(Saved data entries)

* * *

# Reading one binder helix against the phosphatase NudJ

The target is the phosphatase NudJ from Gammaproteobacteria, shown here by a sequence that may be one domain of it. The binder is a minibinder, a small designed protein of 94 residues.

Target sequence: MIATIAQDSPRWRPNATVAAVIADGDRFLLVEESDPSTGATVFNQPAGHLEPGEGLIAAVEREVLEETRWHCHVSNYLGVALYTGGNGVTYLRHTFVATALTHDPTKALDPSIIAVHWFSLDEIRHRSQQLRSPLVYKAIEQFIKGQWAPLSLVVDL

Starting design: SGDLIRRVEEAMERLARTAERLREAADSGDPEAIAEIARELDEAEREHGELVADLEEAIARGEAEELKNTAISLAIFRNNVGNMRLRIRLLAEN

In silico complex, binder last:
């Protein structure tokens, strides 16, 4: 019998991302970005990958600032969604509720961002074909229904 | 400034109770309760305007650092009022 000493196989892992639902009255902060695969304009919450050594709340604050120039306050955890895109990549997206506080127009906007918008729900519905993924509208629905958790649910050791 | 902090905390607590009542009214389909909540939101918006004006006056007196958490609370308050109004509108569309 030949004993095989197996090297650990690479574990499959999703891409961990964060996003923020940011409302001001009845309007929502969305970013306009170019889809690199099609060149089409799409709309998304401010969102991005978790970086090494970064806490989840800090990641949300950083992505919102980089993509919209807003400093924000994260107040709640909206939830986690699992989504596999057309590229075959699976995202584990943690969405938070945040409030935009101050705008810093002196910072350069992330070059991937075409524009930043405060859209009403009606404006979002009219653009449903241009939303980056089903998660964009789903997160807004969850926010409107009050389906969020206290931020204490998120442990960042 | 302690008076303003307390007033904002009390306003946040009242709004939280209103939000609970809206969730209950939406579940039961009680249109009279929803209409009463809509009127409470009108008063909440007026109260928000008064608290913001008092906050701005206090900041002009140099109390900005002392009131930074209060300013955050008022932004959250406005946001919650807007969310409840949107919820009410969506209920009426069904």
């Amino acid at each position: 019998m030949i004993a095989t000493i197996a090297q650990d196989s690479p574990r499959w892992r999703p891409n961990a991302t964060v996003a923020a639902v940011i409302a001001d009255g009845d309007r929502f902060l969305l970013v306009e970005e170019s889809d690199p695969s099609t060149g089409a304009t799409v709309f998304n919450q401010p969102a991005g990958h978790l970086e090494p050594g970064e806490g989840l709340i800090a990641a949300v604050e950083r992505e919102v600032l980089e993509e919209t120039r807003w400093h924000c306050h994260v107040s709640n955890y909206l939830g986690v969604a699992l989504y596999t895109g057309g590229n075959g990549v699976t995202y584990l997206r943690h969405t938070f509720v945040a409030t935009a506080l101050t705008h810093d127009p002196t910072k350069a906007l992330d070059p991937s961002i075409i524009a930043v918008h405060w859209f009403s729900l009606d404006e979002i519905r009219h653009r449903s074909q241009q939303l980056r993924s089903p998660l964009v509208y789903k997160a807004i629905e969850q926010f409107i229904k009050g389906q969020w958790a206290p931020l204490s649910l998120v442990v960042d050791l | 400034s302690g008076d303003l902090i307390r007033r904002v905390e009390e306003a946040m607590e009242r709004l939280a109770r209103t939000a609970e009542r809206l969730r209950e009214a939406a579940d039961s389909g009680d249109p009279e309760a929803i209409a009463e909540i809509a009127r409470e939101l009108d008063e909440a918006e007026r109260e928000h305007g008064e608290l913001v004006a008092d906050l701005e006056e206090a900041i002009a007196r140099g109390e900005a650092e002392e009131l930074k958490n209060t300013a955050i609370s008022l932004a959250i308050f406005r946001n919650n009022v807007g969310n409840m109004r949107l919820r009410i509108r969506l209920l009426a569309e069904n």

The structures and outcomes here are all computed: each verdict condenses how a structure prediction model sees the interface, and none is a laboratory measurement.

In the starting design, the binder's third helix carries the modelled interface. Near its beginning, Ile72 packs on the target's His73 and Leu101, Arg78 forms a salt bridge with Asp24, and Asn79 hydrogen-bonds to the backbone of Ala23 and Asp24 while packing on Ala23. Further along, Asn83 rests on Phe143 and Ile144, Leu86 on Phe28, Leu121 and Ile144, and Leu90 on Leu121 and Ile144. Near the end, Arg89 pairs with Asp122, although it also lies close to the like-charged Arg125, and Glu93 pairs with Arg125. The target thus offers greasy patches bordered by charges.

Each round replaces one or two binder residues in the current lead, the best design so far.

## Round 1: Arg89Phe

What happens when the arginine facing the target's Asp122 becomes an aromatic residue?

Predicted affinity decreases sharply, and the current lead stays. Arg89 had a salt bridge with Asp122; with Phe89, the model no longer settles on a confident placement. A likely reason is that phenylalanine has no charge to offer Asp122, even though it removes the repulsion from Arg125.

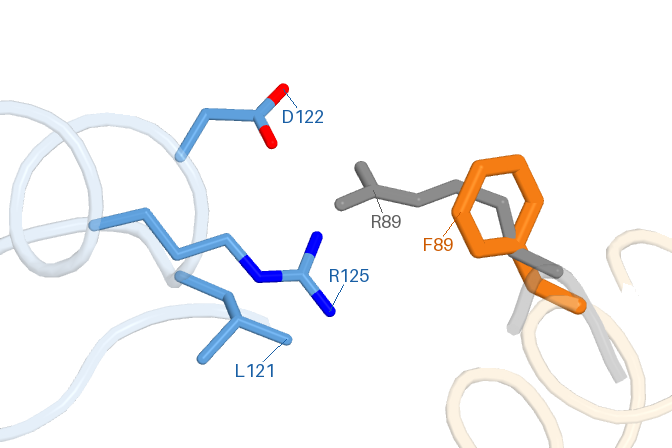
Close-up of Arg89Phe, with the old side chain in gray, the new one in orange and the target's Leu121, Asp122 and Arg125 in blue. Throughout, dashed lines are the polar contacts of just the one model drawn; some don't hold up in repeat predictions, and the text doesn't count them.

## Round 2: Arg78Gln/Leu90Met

* * *

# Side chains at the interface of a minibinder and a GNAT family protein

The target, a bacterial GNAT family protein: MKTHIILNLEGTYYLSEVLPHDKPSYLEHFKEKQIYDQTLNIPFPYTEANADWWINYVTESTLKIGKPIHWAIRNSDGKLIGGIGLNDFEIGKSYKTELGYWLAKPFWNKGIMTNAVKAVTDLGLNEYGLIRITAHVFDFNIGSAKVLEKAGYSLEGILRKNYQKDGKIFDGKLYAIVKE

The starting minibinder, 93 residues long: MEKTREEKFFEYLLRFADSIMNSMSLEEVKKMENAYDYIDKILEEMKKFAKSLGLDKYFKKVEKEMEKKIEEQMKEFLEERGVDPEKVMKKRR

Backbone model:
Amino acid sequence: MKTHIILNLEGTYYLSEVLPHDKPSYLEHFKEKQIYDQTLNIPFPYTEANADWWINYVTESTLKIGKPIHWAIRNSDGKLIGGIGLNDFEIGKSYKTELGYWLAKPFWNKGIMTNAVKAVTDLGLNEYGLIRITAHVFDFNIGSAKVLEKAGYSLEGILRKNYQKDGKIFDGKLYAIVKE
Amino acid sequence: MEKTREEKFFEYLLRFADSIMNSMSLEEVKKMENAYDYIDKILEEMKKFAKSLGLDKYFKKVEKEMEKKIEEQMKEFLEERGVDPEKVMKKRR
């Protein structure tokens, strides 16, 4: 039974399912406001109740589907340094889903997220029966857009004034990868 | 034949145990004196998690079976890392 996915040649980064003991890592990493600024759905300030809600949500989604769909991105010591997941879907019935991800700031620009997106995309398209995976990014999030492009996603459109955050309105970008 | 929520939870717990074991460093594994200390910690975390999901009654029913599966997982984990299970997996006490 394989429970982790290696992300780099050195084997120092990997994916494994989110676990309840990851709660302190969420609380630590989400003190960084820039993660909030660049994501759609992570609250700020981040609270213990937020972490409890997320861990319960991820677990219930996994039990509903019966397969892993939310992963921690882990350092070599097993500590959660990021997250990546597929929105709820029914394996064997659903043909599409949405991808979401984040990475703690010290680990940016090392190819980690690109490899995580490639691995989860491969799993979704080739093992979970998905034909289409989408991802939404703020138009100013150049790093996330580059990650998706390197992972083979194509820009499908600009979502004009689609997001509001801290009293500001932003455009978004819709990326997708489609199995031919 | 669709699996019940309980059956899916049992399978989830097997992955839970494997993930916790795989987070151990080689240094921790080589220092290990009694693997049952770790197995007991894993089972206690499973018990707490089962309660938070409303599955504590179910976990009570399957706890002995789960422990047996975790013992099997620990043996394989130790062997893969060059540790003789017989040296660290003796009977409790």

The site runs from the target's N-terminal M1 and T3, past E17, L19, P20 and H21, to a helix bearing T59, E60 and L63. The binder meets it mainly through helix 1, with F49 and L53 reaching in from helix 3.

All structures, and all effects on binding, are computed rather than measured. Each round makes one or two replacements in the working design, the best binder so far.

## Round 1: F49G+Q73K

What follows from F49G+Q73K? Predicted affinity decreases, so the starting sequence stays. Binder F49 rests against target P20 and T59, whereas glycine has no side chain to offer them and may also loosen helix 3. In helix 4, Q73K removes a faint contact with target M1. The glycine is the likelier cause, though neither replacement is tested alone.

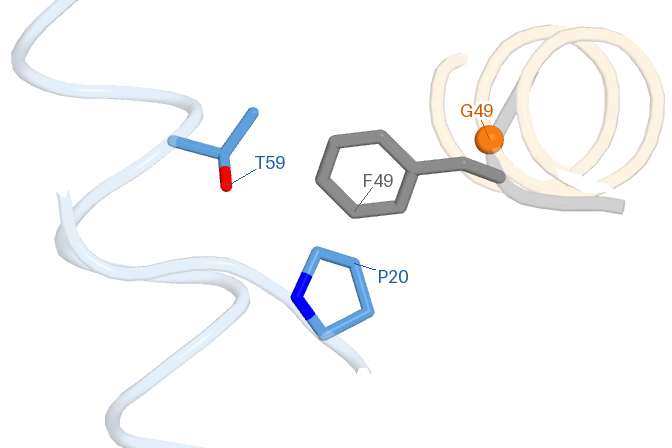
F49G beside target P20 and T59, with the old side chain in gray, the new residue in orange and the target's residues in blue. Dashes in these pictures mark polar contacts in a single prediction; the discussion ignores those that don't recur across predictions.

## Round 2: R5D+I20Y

* * *

_EXERCISE DIRECTIONS_
Going by the data above, the answer is exactly the lines from the one holding "What happens when" to the one holding "## Round 2: Arg78Gln/Leu90Met", both kept, with the pictures left out.

_RESPONSE TO THIS TASK_
What happens when the arginine facing the target's Asp122 becomes an aromatic residue?

Predicted affinity decreases sharply, and the current lead stays. Arg89 had a salt bridge with Asp122; with Phe89, the model no longer settles on a confident placement. A likely reason is that phenylalanine has no charge to offer Asp122, even though it removes the repulsion from Arg125.

Close-up of Arg89Phe, with the old side chain in gray, the new one in orange and the target's Leu121, Asp122 and Arg125 in blue. Throughout, dashed lines are the polar contacts of just the one model drawn; some don't hold up in repeat predictions, and the text doesn't count them.

## Round 2: Arg78Gln/Leu90Met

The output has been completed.